Extracted records
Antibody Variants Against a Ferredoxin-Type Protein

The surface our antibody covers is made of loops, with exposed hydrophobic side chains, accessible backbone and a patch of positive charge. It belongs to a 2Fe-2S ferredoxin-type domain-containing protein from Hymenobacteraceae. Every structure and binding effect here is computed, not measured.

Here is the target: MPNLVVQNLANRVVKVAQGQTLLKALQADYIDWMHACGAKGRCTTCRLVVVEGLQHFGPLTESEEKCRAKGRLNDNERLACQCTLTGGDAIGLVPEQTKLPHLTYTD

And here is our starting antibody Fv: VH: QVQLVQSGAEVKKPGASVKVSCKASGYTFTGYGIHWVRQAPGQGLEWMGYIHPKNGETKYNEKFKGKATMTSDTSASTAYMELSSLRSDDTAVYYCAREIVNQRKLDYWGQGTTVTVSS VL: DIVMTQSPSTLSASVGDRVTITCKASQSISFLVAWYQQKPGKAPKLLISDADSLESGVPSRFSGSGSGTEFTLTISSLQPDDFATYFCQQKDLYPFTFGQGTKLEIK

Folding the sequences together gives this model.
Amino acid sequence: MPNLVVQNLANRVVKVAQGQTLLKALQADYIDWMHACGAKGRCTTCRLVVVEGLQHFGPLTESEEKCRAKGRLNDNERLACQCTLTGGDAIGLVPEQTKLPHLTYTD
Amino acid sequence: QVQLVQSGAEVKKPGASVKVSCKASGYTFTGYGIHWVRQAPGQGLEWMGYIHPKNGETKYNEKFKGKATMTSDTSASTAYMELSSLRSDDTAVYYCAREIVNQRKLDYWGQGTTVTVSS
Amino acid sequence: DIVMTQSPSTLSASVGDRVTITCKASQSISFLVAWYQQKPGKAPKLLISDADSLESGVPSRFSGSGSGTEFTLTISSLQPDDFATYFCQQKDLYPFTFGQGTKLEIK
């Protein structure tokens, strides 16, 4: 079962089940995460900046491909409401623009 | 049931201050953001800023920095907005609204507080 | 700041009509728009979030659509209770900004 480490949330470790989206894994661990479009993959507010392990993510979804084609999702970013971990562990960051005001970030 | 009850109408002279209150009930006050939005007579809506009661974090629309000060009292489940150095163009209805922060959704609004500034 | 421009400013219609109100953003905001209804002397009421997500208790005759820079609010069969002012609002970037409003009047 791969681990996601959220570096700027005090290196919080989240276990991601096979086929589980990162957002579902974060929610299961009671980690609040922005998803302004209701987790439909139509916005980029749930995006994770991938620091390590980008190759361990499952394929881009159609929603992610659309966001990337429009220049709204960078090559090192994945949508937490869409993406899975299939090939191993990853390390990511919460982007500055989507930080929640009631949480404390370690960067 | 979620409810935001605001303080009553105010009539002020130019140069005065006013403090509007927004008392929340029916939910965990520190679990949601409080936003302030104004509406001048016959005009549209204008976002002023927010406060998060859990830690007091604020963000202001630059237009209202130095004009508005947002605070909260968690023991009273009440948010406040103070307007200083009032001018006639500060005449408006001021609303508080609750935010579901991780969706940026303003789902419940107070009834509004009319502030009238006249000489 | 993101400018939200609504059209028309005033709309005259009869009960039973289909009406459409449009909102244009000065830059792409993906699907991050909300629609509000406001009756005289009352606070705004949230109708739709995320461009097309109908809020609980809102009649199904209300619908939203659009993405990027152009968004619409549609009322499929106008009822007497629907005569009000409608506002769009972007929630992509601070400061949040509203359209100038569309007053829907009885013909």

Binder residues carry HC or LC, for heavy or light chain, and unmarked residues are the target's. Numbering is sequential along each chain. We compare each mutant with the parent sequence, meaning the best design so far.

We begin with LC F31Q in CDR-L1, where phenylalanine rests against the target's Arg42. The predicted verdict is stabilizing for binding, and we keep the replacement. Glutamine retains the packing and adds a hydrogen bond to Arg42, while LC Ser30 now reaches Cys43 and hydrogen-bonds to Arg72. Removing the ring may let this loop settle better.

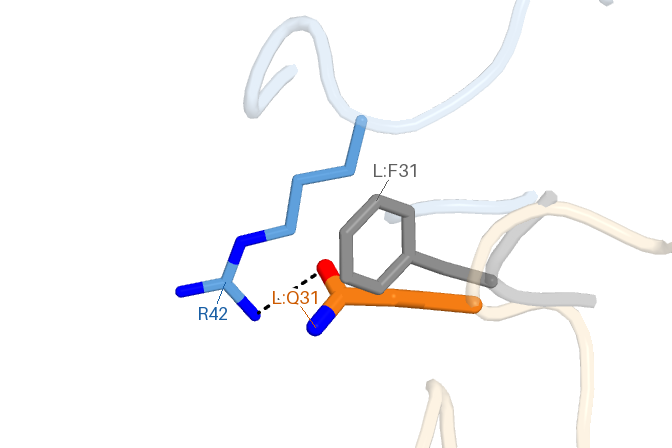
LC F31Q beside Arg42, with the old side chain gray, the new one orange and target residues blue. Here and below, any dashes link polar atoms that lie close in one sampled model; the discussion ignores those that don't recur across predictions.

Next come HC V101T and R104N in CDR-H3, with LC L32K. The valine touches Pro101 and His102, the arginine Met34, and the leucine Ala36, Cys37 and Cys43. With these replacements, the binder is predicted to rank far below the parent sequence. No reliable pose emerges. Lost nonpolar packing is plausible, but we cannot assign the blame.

- _Requirement_: Would you filter the records and copy out each line containing "DIVMTQSPSTLSASVGDRVTITCKASQSISFLVAWYQQKPGKAPKLLISDADSLESGVPSRFSGSGSGTEFTLTISSLQPDDFATYFCQQKDLYPFTFGQGTKLEIK"?

- _Answer box_:
And here is our starting antibody Fv: VH: QVQLVQSGAEVKKPGASVKVSCKASGYTFTGYGIHWVRQAPGQGLEWMGYIHPKNGETKYNEKFKGKATMTSDTSASTAYMELSSLRSDDTAVYYCAREIVNQRKLDYWGQGTTVTVSS VL: DIVMTQSPSTLSASVGDRVTITCKASQSISFLVAWYQQKPGKAPKLLISDADSLESGVPSRFSGSGSGTEFTLTISSLQPDDFATYFCQQKDLYPFTFGQGTKLEIK
Amino acid sequence: DIVMTQSPSTLSASVGDRVTITCKASQSISFLVAWYQQKPGKAPKLLISDADSLESGVPSRFSGSGSGTEFTLTISSLQPDDFATYFCQQKDLYPFTFGQGTKLEIK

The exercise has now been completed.